About this exercise: Those lines of the material below that fall between its first line and the line with "This is the", both included, are to be repeated exactly.

Exercise material:
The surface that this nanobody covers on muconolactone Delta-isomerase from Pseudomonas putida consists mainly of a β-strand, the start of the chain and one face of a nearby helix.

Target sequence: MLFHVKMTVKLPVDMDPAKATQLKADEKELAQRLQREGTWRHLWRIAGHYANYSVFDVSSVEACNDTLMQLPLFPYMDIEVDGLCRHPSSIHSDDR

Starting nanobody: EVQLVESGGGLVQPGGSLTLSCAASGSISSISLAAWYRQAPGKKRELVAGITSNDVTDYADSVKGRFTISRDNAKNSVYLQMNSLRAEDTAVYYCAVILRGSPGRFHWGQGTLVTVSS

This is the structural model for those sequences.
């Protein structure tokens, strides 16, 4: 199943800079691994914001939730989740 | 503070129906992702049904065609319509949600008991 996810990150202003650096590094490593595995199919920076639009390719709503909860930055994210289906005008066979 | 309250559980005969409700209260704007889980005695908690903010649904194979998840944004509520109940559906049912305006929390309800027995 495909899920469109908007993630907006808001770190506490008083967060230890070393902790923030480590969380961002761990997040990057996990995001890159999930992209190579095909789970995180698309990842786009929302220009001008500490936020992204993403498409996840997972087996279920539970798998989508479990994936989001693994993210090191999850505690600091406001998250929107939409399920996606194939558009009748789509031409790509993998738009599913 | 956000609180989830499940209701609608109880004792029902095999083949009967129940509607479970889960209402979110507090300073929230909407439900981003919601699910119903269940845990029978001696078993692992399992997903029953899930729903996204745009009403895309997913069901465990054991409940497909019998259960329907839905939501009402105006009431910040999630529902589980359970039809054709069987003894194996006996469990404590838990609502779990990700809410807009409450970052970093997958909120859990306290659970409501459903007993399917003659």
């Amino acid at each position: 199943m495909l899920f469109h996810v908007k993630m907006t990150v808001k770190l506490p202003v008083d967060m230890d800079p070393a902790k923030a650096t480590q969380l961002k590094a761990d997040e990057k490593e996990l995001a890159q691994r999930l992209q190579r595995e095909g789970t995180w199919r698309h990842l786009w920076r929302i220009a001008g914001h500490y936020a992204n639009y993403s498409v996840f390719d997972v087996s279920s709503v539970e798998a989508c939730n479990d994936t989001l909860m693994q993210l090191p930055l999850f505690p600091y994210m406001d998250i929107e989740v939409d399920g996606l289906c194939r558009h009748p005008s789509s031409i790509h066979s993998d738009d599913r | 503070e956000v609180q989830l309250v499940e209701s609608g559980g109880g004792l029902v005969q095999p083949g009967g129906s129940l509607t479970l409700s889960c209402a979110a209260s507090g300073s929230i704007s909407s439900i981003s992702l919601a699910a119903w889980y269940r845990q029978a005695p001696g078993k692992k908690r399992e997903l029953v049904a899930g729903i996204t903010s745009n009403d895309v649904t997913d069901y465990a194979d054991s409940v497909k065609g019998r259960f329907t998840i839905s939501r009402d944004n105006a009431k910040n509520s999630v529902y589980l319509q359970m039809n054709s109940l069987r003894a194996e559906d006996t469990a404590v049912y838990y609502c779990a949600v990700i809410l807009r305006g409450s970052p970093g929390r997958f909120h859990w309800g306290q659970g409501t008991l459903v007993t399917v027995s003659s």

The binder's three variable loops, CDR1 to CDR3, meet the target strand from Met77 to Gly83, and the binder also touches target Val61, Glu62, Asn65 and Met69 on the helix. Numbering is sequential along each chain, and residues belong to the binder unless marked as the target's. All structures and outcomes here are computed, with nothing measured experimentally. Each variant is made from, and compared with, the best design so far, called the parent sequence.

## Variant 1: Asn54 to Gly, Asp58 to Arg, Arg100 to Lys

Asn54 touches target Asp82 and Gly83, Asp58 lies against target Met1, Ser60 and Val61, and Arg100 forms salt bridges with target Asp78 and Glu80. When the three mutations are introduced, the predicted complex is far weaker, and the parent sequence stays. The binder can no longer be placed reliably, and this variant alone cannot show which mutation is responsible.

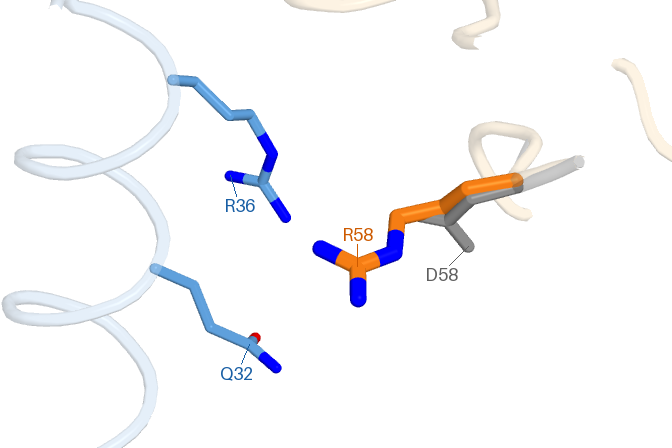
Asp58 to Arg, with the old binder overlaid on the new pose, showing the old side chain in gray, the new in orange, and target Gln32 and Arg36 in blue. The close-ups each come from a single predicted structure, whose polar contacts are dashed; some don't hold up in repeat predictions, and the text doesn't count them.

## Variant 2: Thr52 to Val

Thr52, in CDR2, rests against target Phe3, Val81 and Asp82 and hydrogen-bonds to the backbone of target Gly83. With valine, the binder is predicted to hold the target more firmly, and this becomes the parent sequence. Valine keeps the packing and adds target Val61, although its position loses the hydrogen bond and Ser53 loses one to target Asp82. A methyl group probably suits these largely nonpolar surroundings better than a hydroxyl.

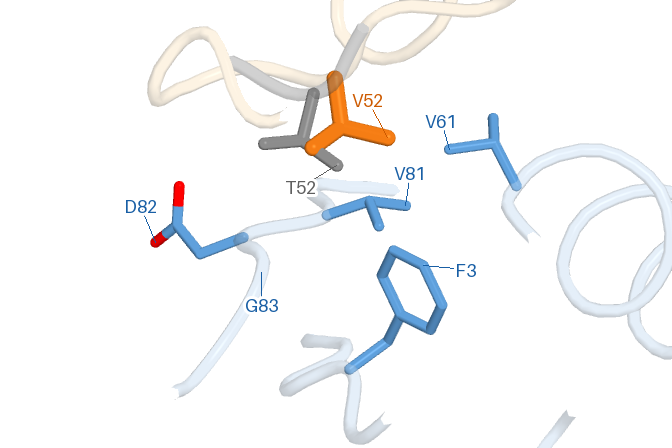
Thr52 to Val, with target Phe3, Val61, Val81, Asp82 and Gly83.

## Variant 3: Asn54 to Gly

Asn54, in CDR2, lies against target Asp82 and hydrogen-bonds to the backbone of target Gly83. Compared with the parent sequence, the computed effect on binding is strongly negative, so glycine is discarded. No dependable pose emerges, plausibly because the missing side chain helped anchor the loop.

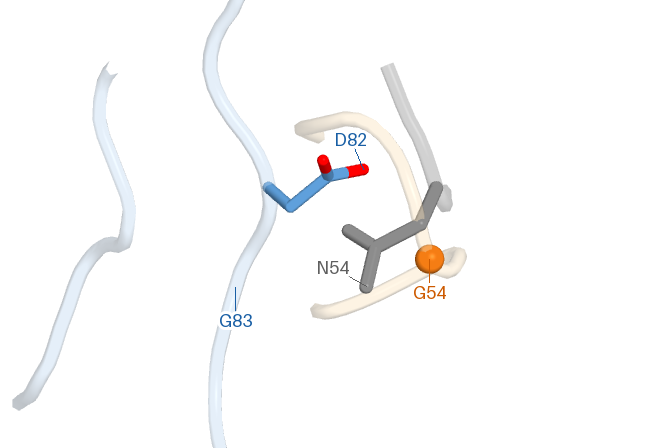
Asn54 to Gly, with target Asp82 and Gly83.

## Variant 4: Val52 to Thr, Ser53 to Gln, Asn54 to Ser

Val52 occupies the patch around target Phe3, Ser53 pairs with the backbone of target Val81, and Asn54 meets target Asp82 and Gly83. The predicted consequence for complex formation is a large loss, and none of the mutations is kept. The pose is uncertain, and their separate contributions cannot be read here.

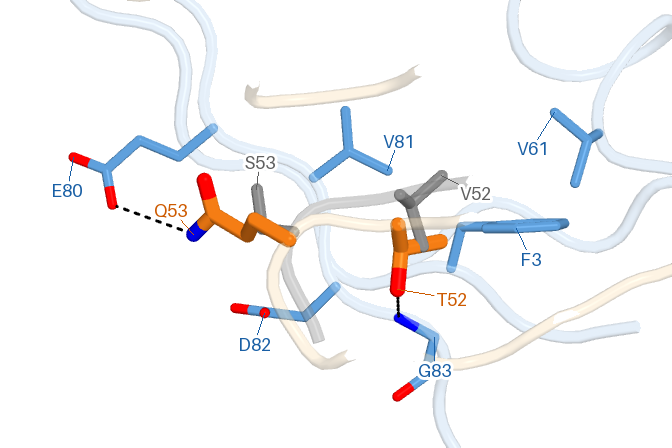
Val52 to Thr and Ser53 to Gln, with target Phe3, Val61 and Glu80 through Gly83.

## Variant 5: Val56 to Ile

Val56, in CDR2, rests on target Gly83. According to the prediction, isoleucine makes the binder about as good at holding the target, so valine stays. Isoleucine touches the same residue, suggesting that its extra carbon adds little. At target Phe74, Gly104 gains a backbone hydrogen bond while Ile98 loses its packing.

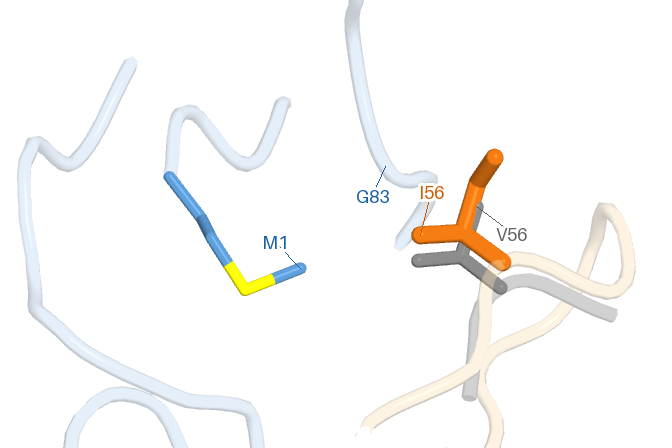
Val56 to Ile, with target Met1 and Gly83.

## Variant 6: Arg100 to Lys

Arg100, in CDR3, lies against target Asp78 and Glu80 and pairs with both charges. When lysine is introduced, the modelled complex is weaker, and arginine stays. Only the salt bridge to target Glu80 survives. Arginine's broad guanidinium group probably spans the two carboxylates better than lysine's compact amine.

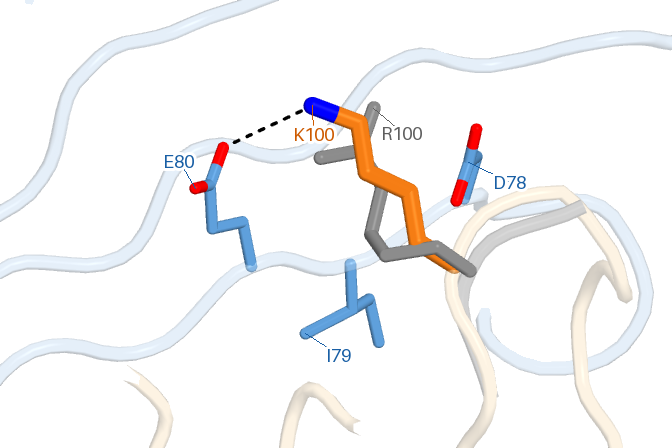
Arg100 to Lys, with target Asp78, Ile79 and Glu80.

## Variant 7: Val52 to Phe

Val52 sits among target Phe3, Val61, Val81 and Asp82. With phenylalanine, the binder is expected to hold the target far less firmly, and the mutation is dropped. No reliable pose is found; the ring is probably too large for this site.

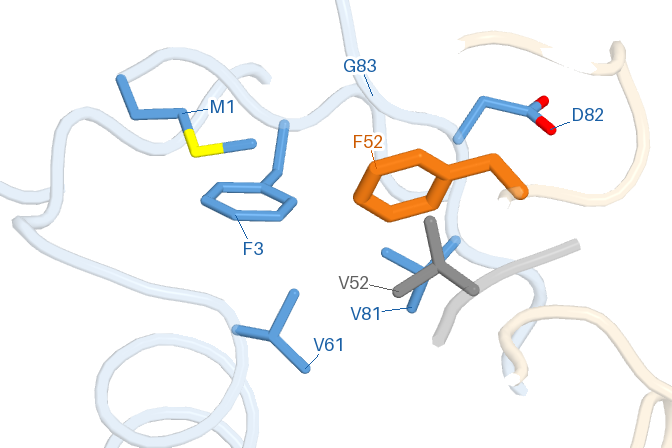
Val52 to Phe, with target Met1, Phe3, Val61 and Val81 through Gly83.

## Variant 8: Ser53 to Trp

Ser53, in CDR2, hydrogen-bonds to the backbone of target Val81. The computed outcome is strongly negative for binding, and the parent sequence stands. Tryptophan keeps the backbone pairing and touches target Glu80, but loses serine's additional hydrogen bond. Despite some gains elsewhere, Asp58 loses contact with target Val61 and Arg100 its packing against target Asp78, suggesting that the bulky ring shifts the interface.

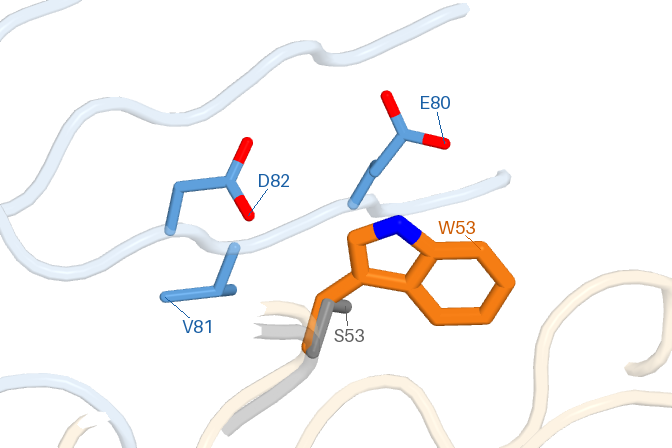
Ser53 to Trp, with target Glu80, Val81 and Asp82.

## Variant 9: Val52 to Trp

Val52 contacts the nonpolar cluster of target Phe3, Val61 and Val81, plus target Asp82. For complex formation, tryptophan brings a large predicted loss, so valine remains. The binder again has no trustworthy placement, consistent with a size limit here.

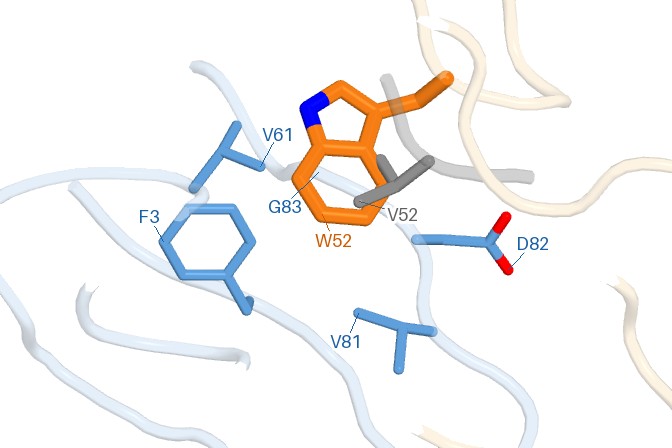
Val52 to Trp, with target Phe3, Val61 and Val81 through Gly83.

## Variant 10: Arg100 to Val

Exercise result:
The surface that this nanobody covers on muconolactone Delta-isomerase from Pseudomonas putida consists mainly of a β-strand, the start of the chain and one face of a nearby helix.

Target sequence: MLFHVKMTVKLPVDMDPAKATQLKADEKELAQRLQREGTWRHLWRIAGHYANYSVFDVSSVEACNDTLMQLPLFPYMDIEVDGLCRHPSSIHSDDR

Starting nanobody: EVQLVESGGGLVQPGGSLTLSCAASGSISSISLAAWYRQAPGKKRELVAGITSNDVTDYADSVKGRFTISRDNAKNSVYLQMNSLRAEDTAVYYCAVILRGSPGRFHWGQGTLVTVSS

This is the structural model for those sequences.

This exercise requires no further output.